TargetExport control output content
If you use the umd format for packaging, there may be a pitfall. If your library's source code is output in the ES6 format export default, as in the above example util. js, you directly put the compiled JS library file in the browser for use, can be <script>, or RequireJS, may not get the result you want. This is because the object your JS file returns to you is like this:
{ 'default': { sayHello: sayHello, hideImages: hideImages }}
Instead of what you expect:
{ sayHello: sayHello, hideImages: hideImages}
This problem also occurs in module systems that do not support ES6, because they do not know default. Therefore, the compiled JS file should actually only output default, which needs to be controlled by targetExport in the Webpack Configuration:
Library: 'util ',
LibraryTarget: umd,
TargetExport: 'default'
In this way, the above module will add a ['default'] after the return value, so that only the default part of exports will be returned.
This pitfall is easy to step on in the umd format. For example, you release a Vue component ,. the JavaScript section of the vue file generally exports the Component object in the format of export default, as shown in the following figure:
export default { name: 'xxx', data: { return // ... }, props: { // ... } methods: { // ... }}
If you put the compiled JS file directly in the browser and load Vue through <script> using CDN, you will find that Vue cannot identify this Component, because the object you get has an additional layer of unnecessary default.

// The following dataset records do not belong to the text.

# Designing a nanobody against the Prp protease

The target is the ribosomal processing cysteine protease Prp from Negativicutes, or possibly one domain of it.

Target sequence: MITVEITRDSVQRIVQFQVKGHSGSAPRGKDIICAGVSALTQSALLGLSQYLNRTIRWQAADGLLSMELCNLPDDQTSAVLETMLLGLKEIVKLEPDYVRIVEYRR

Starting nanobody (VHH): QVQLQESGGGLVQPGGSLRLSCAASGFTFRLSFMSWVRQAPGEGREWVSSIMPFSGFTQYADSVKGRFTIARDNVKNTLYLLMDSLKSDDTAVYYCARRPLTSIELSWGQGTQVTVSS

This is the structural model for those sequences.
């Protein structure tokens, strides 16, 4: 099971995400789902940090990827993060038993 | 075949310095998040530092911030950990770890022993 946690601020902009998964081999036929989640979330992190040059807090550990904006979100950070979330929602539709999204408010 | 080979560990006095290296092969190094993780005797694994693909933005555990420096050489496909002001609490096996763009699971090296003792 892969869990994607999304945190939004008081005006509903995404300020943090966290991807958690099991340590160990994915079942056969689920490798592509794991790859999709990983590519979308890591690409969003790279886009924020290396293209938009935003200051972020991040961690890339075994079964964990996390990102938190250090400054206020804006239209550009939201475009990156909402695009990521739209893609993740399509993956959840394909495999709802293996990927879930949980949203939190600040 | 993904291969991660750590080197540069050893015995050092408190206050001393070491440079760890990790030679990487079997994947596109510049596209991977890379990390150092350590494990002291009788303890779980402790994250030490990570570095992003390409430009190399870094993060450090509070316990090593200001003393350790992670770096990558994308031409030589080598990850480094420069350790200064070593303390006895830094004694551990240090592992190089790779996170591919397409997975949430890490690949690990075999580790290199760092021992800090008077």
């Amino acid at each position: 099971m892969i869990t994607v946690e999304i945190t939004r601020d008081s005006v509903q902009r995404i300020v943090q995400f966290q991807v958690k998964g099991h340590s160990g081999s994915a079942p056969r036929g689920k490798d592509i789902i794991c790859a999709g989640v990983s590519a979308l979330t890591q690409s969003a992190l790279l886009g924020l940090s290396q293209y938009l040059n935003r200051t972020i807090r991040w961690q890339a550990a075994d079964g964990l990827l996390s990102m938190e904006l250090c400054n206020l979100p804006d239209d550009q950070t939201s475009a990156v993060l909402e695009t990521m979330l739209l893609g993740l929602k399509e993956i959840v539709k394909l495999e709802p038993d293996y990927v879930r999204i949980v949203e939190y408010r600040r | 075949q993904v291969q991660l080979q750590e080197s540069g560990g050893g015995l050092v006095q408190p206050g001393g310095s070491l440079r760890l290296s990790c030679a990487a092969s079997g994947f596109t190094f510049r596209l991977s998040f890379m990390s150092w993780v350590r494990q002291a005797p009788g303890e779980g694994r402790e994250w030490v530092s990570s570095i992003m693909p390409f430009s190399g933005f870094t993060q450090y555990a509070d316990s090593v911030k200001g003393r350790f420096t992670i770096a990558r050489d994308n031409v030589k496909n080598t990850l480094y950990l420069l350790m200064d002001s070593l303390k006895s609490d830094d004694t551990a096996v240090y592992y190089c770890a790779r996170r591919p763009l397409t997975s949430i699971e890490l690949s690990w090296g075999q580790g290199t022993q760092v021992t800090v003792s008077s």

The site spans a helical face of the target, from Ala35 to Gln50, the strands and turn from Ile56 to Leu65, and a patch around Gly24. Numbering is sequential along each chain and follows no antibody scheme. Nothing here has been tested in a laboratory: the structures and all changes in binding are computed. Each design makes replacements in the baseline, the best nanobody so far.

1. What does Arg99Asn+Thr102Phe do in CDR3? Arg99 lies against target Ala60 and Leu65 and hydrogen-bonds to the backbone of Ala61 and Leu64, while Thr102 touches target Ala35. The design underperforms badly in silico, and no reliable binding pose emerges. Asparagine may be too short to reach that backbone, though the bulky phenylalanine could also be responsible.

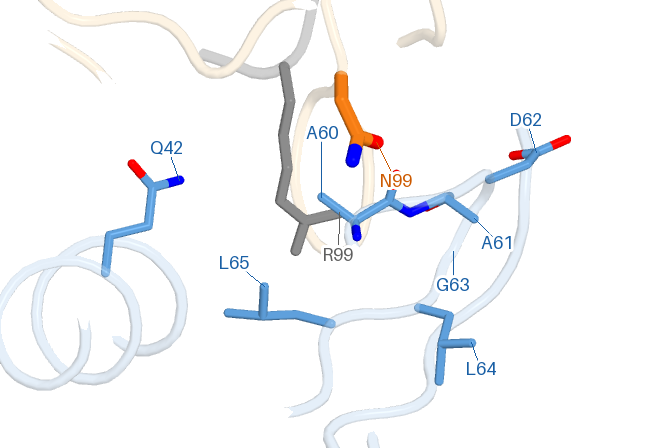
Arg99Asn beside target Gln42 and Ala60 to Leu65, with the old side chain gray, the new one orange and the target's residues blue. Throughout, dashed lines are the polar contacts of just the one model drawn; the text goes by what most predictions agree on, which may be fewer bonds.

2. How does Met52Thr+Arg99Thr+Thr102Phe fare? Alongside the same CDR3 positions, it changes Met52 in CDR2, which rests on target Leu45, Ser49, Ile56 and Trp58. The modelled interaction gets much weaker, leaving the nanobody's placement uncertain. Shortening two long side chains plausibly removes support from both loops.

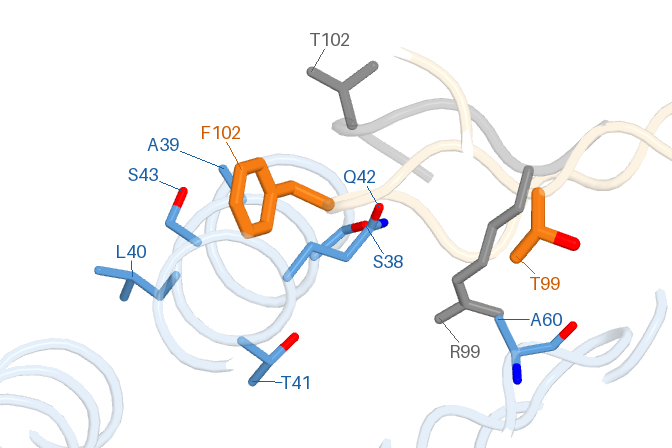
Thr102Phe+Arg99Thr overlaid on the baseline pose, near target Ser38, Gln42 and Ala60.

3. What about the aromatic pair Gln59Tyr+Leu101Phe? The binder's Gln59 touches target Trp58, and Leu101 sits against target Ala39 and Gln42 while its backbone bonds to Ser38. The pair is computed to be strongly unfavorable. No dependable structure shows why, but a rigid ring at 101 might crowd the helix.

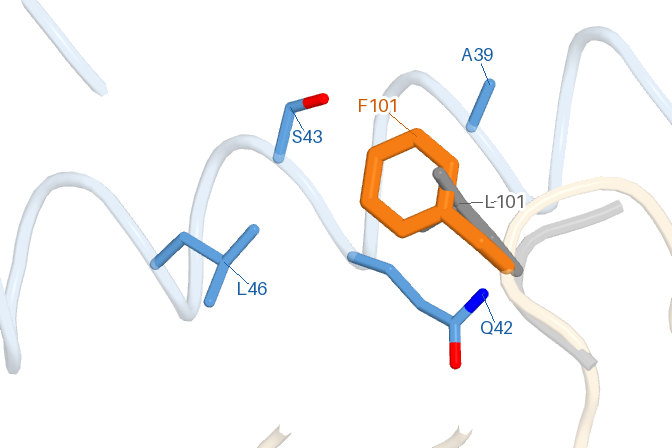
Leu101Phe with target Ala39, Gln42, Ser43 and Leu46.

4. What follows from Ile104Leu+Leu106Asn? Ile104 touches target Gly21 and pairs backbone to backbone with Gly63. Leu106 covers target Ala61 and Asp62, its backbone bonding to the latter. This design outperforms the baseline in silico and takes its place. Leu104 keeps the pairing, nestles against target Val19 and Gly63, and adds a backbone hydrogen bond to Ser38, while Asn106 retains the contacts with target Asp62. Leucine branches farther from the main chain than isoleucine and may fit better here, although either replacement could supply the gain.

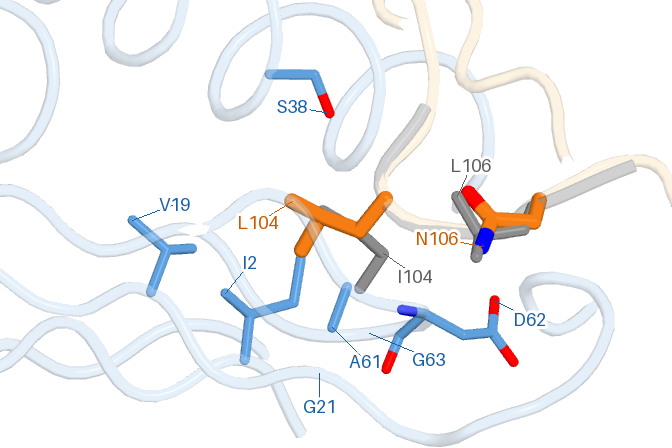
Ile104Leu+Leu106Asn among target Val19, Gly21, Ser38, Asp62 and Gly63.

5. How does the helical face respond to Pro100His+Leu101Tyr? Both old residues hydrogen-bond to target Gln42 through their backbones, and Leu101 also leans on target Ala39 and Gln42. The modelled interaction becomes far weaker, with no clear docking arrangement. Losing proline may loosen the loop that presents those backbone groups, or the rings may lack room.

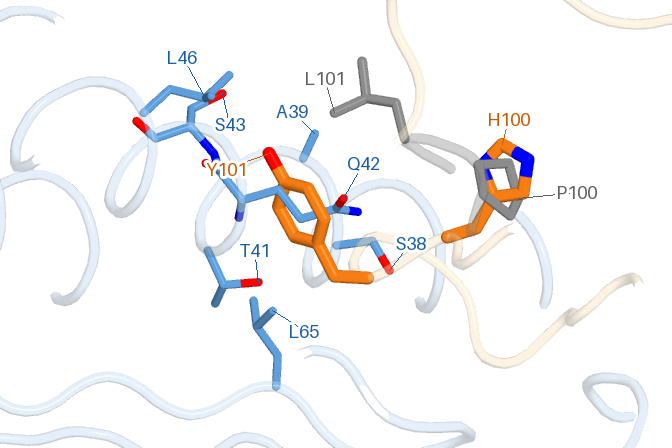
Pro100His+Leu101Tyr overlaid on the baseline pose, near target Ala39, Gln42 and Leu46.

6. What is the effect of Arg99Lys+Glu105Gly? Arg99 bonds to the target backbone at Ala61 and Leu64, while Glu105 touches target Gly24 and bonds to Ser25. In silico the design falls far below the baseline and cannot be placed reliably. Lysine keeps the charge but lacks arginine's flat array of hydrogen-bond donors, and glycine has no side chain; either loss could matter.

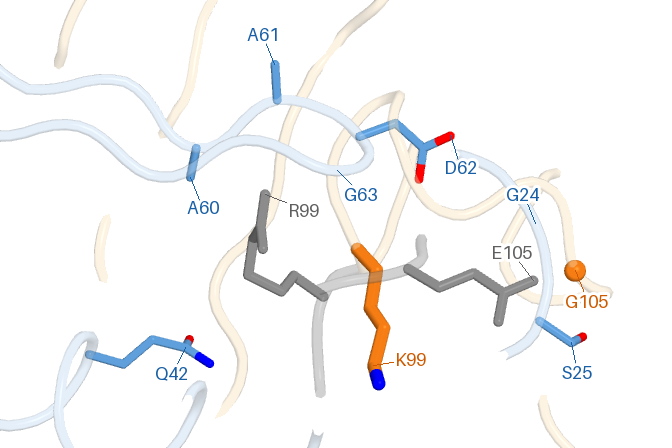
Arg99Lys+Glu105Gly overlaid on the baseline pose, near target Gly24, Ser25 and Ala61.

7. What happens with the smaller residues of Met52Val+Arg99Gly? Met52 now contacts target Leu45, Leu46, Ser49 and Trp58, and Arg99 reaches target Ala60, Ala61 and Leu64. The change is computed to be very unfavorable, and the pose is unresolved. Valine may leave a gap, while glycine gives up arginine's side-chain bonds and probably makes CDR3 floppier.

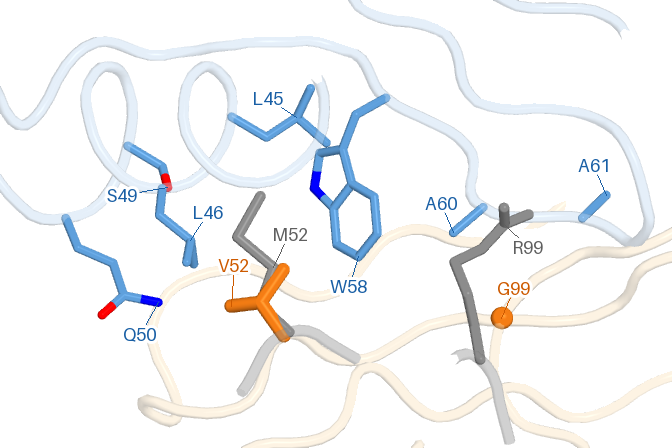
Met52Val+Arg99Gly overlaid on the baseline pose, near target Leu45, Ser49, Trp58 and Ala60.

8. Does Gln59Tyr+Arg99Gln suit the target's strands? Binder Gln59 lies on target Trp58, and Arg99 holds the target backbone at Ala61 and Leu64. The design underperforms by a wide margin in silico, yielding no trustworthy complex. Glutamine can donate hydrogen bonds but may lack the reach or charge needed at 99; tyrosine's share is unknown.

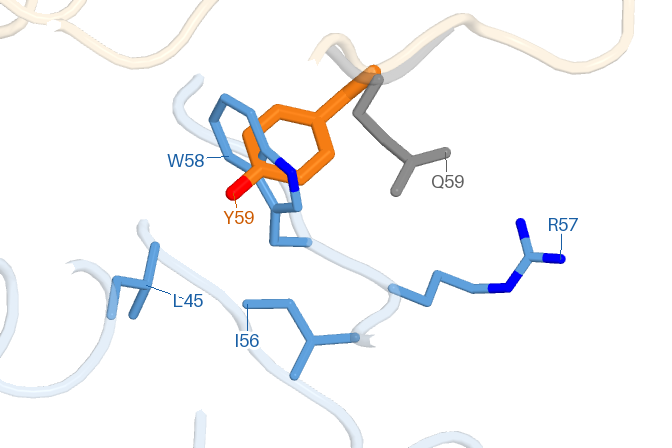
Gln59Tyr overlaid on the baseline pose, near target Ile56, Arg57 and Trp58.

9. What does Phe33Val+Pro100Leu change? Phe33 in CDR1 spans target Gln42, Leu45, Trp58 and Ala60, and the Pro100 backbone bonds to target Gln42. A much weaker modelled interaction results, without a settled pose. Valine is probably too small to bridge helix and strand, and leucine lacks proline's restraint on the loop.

You may ask if I change the output content to default, will it affect the use of this module in the ES6 environment? Generally, this is not true. As mentioned in the previous article, when introducing a module, the Webpack Generation Code sets and determines whether it is an export in ES6 format by a value named _ esModule, now, if only the default part is exported, this object is considered non-ES6 because it does not include _ esModule. In this way, when other modules introduce this module through import, the entire object will be introduced, which is equivalent to introducing only the export default part of the original module in disguise.
Of course, the premise of the above discussion is that all the content you need to export is in export default. If you have both default and normal export, it is obviously not feasible to export only the default part of the compiled file.
The above is all the content of this article. I hope it will be helpful for your learning and support for helping customers.